Our first station is Maryinka, a little city just some hundreds of meters from the contact line between the Ukrainian and the non-government-controlled areas. Tamara, one of the beneficiaries of a Caritas programme expects us in front of the block of flats where she lives. The building was hit by bombs in 2016. Since, Tamara has been trying to repair her apartment with the support of Caritas.

“Now, during daytime, it is quiet, but in the evening the shooting and bombing will start again”, she tells us. At least, the armed groups on the other side of the frontline do not shell the city directly any more, as it happened in the first years of the conflict. But from time to time bombs and shells miss their targets and come down in the residential areas. 42 civilians have been killed in Maryinka during the last years, 120 injured.

Before the war, Tamara, like many other people from the area, worked in Donetsk, the big industrial center of the Donbass region in eastern Ukraine, just some kilometers from Maryinka. Today, she no longer has a job as Donetsk is on the other side of the frontline. Tamara, and many other people, depend on the support they receive from the government and on humanitarian aid, including food and heating materials.

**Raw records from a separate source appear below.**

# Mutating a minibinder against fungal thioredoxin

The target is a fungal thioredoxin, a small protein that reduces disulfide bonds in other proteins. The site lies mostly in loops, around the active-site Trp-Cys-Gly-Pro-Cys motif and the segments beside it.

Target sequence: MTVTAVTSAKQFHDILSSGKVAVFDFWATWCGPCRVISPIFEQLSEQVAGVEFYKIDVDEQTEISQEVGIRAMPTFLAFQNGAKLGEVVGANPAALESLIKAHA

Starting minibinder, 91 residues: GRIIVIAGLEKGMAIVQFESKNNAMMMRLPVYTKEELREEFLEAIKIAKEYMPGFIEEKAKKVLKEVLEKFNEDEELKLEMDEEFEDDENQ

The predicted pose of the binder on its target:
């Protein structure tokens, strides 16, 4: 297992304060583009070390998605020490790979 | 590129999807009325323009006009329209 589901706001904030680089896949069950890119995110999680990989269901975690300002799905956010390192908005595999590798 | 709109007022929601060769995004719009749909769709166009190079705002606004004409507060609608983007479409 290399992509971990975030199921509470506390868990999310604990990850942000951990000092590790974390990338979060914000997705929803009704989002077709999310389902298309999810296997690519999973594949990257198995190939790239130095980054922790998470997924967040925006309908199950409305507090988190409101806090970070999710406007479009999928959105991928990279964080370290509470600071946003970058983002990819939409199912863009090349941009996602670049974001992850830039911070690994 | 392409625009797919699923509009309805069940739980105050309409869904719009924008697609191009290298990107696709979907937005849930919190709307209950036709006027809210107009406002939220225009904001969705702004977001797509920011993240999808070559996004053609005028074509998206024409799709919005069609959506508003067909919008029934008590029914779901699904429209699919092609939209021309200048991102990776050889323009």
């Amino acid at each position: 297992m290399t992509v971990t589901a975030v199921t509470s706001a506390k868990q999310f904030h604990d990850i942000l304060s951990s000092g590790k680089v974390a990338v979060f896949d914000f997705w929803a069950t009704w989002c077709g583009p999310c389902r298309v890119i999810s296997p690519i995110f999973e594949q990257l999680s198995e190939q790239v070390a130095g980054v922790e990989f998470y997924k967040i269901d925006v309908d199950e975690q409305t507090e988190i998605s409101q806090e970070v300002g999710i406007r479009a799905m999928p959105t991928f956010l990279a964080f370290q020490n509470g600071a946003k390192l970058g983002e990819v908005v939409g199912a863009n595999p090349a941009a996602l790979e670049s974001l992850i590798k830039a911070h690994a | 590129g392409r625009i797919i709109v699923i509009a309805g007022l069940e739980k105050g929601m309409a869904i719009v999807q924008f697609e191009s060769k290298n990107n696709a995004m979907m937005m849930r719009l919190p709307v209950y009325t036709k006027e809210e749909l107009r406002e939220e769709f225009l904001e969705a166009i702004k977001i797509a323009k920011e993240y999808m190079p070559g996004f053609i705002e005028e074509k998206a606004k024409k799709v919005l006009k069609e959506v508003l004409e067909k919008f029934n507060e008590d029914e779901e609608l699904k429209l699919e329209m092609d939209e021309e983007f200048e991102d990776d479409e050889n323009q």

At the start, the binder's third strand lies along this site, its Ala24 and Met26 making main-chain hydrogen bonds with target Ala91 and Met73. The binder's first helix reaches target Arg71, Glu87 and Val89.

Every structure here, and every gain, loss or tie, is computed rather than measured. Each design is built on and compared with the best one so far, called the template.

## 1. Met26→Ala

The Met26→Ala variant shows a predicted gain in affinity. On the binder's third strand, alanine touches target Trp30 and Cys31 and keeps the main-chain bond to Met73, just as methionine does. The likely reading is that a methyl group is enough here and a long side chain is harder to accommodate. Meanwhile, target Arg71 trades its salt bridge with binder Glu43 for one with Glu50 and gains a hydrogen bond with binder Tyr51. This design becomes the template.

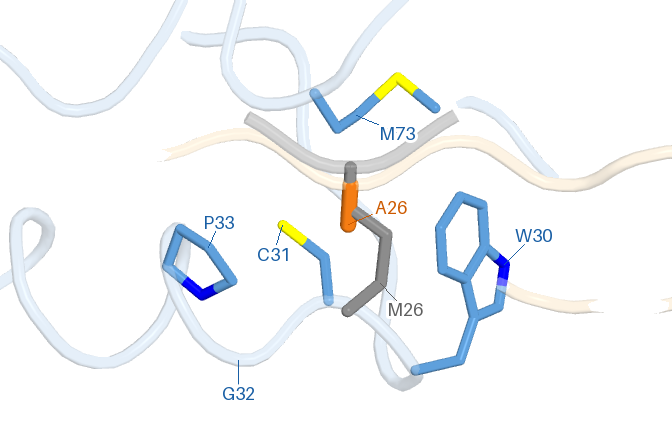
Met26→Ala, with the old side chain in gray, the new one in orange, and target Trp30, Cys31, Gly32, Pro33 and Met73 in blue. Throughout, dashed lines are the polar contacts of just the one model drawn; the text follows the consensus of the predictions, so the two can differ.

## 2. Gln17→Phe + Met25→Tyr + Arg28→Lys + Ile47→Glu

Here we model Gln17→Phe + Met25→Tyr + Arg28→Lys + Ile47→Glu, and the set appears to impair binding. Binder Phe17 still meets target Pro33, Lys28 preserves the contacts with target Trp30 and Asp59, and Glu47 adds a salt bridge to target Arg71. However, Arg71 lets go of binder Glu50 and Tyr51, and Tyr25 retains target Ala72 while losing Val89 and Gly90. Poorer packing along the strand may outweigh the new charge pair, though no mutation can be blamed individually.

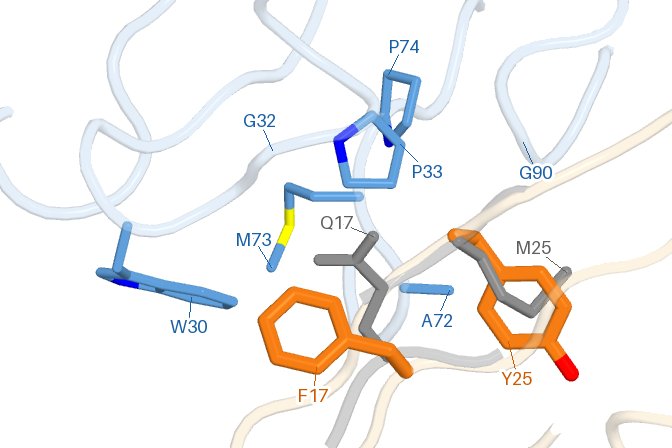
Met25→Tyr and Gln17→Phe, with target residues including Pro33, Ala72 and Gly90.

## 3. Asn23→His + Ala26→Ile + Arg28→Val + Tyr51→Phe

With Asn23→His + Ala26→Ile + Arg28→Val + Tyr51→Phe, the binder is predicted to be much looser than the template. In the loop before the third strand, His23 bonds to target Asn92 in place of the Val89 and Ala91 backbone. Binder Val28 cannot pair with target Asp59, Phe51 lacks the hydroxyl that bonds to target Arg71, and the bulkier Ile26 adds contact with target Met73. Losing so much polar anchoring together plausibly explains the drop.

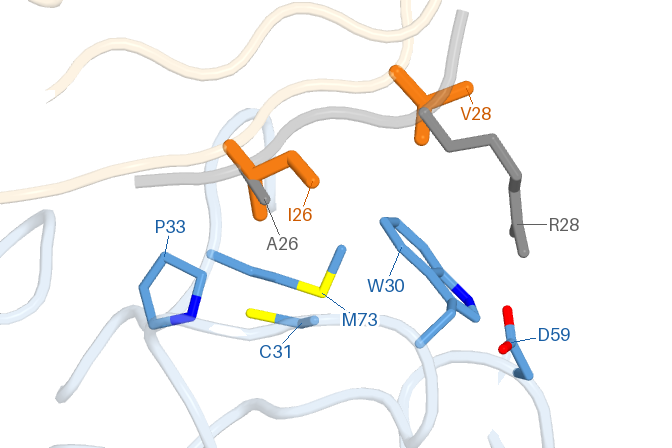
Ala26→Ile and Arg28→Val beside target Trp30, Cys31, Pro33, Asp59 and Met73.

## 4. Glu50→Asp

In another area of Maryinka, we visit Halina (84 years old) and her daughter Ludmila (48). Their house is just 400 meters from the contact line. The two ladies are both disabled, making it very difficult for them to leave their house or to get to the cellar for protection. The house has been hit twice by shells, destroying the roof and the windows. Ludmila was injured in one of the attacks. They left Maryinka only for a short period in 2015/16 when the bombing was most serious, but soon they came back. Their pension of just 40 euros does not allow them to live anywhere else. With the support of Caritas, the house has been repaired and windows replaced, but Halina and Ludmila face also other problems: the drinking water in Maryinka is polluted by the former coal mines on the other side of the contact line. Now they use the water from their own dug-well, but nobody knows how safe it is.

Our next stop is in Krasnohorivka, another little town at the frontline. We visit the kindergarten where a social worker and a psychologist from Caritas organise regular psycho-social support programmes for the children. These children have spent most of their lives in war. They have had to listen to shootings and shelling, looking for shelter in the basements of the buildings where they live. People have been injured and killed in their surroundings. This kind of permanent stress affects their development and many of them suffer from speech disorders or have difficulties to express their emotions.

During our visit, they accompany a piece of music with different noises: some children use a straw to blow bubbles in a glass of water, two boys pour water from a watering can into a big bowl and a girl rings a bell. The social worker, sitting amid the children, gives them the cues and finally they produce a wonderful piece of art.

Nina, a Caritas staff member working in the area, explains the purpose of the programme: “We do these programs to reduce the stress and to create a connection between life in peace and the situation they live in”.

Meanwhile, the children return to their tables. They are painting with their fingers on mirrors – colourful flowers and landscapes. Between the shapes, their faces appear in the mirrors, some of them even smiling…

We leave the conflict zone, take off the protection vests and hand over the helmets to Maksym. Everybody from our group rushes to catch trains and planes to get back to their countries where people live in peace, most of them not even knowing what is going on in the east of their continent. But our colleagues from Caritas Ukraine will stay in the area to support the most vulnerable people survive these difficult times in dignity. It is up to us, those living in peace, to tell the story of these people and to support our colleagues in their work in this almost forgotten humanitarian crisis that is not at all far away from us.